Yeasterday I decided to tag my posts concerning papers from Open Access journals as a reminder of my gratitude to authors displaying this additional intelligence, Open Access publishing. The first use was for BMC.
By Catriona MacCallum, an interesting paper about”When Is Open Access Not Open Access?“, at PLoS Biology
A small bit here as a reminder.
BOX 1. THE BETHESDA STATEMENT ON OPEN-ACCESS PUBLISHING
This is taken from http://www.earlham.edu/~peters/fos/bethesda.htm.
An Open Access Publication1 is one that meets the following two conditions:
- The author(s) and copyright holder(s) grant(s) to all users a free, irrevocable, worldwide, perpetual right of access to, and a license to copy, use, distribute, transmit and display the work publicly and to make and distribute derivative works, in any digital medium for any responsible purpose, subject to proper attribution of authorship2, as well as the right to make small numbers of printed copies for their personal use.

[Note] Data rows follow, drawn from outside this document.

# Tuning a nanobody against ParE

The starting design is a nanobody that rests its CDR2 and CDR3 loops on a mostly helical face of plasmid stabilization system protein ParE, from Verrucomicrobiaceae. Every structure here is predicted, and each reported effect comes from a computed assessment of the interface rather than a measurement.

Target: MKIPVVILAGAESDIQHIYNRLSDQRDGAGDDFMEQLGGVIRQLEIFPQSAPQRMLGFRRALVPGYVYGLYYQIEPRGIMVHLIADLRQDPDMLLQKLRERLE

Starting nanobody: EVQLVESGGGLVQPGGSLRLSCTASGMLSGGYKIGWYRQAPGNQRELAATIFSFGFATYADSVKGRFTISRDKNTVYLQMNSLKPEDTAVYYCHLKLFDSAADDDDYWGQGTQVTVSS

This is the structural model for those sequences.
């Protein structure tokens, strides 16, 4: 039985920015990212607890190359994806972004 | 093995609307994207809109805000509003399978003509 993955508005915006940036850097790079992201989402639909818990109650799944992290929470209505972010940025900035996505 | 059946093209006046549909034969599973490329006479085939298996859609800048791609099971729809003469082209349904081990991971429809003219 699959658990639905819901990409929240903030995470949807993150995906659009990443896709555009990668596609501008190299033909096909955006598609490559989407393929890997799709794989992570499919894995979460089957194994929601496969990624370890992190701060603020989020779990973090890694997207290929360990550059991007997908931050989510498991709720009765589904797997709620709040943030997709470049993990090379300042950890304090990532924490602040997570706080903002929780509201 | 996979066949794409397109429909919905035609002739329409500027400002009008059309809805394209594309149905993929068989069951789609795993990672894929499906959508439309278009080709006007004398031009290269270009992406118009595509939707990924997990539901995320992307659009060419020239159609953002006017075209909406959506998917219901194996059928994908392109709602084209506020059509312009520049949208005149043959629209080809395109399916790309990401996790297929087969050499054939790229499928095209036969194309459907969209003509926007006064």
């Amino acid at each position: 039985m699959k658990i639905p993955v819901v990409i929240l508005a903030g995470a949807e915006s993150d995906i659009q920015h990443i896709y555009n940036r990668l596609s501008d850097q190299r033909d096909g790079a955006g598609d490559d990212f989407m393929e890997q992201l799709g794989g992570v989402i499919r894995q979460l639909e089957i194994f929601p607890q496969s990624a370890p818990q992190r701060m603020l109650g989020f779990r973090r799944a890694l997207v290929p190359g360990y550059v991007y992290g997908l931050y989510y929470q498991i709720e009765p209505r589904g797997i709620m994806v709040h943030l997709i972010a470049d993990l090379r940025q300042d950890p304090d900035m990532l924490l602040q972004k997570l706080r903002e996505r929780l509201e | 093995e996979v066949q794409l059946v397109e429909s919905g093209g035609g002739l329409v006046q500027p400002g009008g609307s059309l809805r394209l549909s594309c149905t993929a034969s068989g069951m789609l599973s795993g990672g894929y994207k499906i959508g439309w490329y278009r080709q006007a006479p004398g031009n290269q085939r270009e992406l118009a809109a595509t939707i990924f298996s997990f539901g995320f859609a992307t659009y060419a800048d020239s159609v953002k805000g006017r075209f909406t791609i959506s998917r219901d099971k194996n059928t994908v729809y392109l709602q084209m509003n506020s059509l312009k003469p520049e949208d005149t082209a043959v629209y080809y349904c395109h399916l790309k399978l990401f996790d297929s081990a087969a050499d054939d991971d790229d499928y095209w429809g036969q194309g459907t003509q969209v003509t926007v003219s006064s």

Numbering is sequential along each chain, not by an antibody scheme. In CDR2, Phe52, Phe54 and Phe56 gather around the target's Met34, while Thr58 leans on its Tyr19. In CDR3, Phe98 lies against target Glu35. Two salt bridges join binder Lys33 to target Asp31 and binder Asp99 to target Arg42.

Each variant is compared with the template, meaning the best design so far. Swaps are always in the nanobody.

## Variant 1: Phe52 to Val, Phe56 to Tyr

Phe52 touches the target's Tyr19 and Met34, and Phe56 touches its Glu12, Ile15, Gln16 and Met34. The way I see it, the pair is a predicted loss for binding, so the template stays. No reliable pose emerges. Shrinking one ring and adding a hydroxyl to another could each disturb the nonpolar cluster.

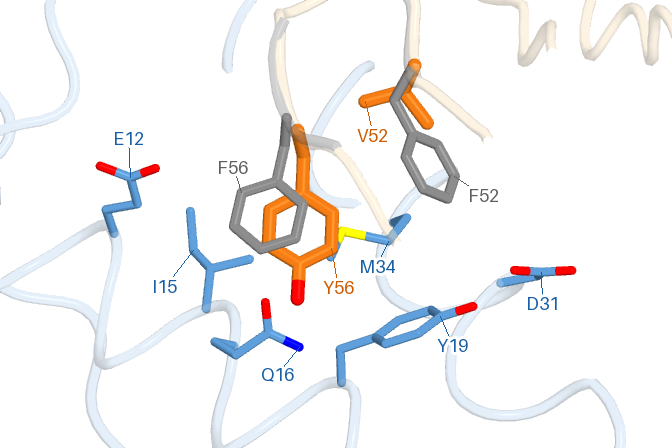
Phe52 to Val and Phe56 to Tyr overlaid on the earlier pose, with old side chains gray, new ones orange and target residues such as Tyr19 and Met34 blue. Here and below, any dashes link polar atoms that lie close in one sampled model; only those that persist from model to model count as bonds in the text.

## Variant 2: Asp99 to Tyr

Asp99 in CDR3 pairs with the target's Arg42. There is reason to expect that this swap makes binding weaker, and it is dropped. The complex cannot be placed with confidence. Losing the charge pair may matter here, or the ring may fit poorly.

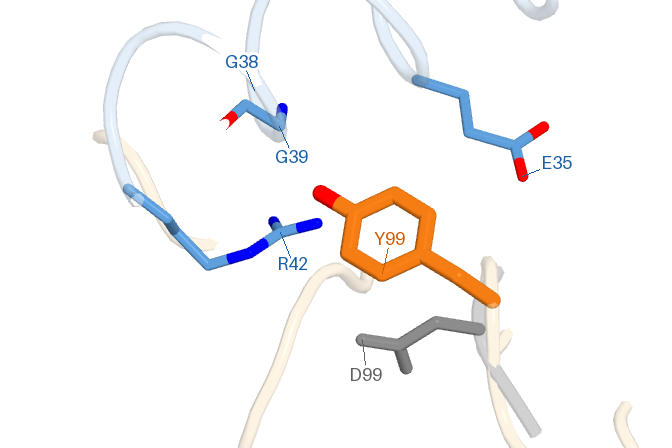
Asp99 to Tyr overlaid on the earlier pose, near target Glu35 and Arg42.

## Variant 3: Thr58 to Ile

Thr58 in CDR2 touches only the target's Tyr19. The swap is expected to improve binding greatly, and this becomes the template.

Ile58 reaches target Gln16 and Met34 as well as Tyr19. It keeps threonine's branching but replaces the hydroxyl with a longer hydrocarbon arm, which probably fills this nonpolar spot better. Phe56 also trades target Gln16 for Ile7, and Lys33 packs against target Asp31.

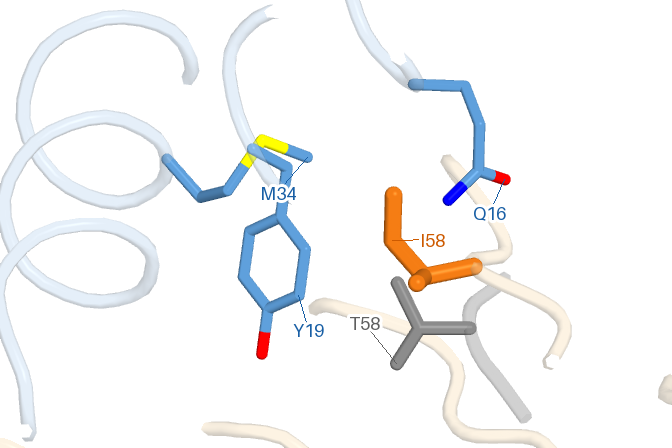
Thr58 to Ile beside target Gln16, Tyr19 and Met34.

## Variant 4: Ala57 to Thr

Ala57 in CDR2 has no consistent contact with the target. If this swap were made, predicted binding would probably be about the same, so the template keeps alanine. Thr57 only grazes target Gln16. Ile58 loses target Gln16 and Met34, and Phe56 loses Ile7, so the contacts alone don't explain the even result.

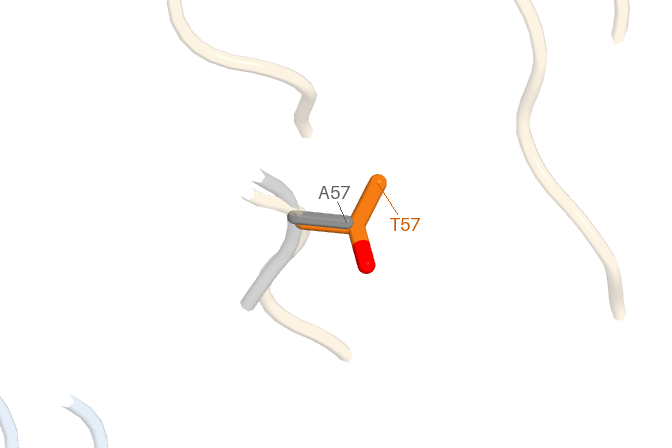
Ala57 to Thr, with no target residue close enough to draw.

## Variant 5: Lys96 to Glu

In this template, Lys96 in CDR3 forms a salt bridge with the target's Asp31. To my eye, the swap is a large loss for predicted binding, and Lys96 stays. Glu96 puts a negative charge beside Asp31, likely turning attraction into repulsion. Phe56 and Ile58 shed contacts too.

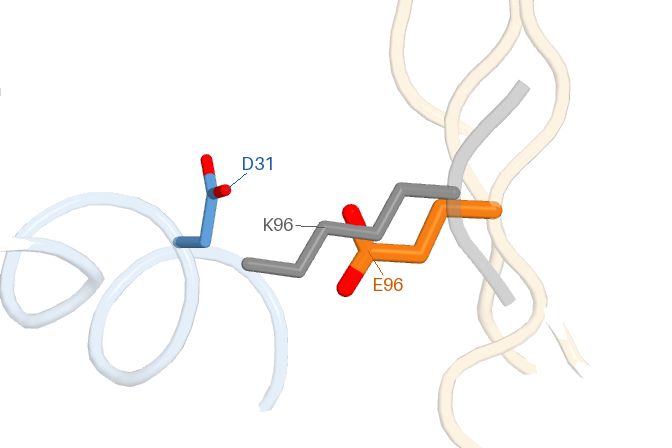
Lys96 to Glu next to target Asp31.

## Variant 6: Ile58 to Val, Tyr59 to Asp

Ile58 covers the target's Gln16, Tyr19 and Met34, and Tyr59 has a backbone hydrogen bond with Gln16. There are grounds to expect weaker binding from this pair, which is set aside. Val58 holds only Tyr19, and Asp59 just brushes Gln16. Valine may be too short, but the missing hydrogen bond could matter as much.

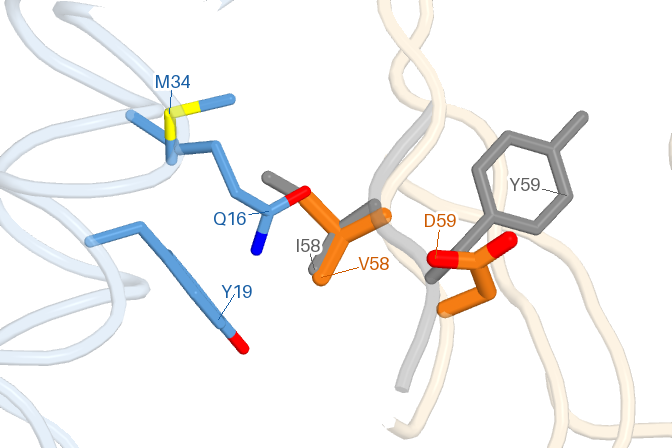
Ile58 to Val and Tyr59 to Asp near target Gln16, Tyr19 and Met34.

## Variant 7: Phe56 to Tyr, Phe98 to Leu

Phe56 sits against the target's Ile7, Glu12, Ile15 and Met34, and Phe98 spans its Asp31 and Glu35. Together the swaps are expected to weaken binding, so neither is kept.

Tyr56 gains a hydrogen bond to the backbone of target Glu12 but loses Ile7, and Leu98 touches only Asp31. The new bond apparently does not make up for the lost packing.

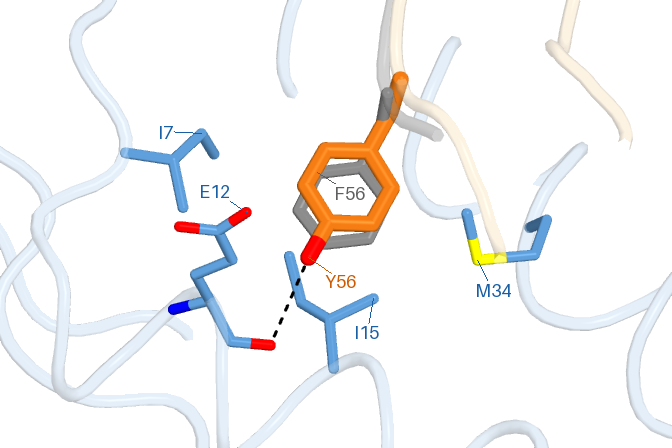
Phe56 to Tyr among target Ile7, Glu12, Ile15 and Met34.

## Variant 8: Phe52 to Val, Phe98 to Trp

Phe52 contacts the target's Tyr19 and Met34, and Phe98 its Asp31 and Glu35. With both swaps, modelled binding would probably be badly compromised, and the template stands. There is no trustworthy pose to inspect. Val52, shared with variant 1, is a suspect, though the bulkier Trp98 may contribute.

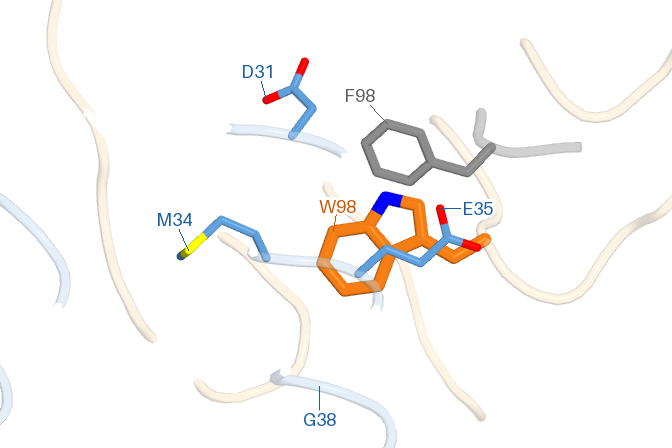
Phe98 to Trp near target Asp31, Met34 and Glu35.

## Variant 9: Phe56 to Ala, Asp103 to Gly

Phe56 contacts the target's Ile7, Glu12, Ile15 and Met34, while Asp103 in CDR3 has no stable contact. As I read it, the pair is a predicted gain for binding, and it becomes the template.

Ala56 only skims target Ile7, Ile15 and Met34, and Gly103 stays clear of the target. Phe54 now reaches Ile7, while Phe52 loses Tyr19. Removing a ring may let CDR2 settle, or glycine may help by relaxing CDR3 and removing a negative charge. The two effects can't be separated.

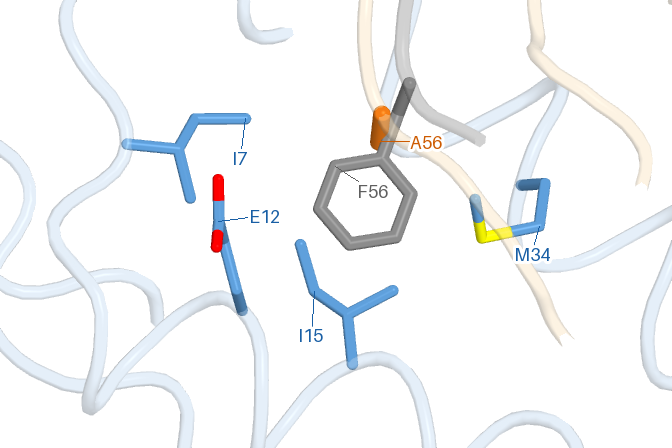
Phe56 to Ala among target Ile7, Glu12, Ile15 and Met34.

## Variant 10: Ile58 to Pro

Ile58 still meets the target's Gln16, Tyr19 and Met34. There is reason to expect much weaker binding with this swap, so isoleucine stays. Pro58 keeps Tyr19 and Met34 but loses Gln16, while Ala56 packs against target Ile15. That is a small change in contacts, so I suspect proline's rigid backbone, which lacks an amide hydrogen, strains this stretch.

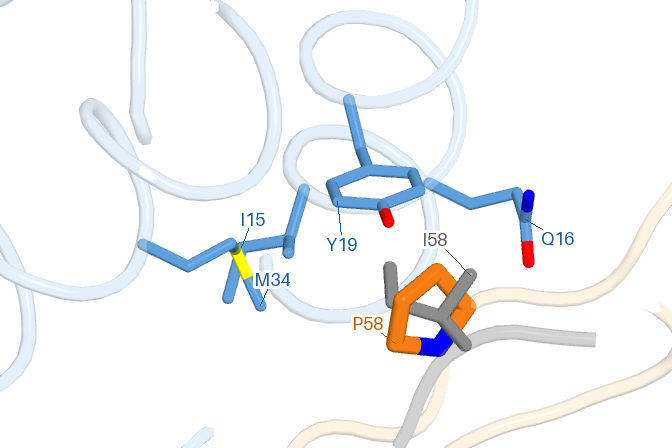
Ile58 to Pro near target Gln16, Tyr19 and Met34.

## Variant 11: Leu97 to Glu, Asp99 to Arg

- A complete version of the work and all supplemental materials, including a copy of the permission as stated above, in a suitable standard electronic format is deposited immediately upon initial publication in at least one online repository that is supported by an academic institution, scholarly society, government agency, or other well-established organization that seeks to enable open access, unrestricted distribution, interoperability, and long-term archiving (for the biomedical sciences, PubMed Central is such a repository).
1Open access is a property of individual works, not necessarily journals or publishers.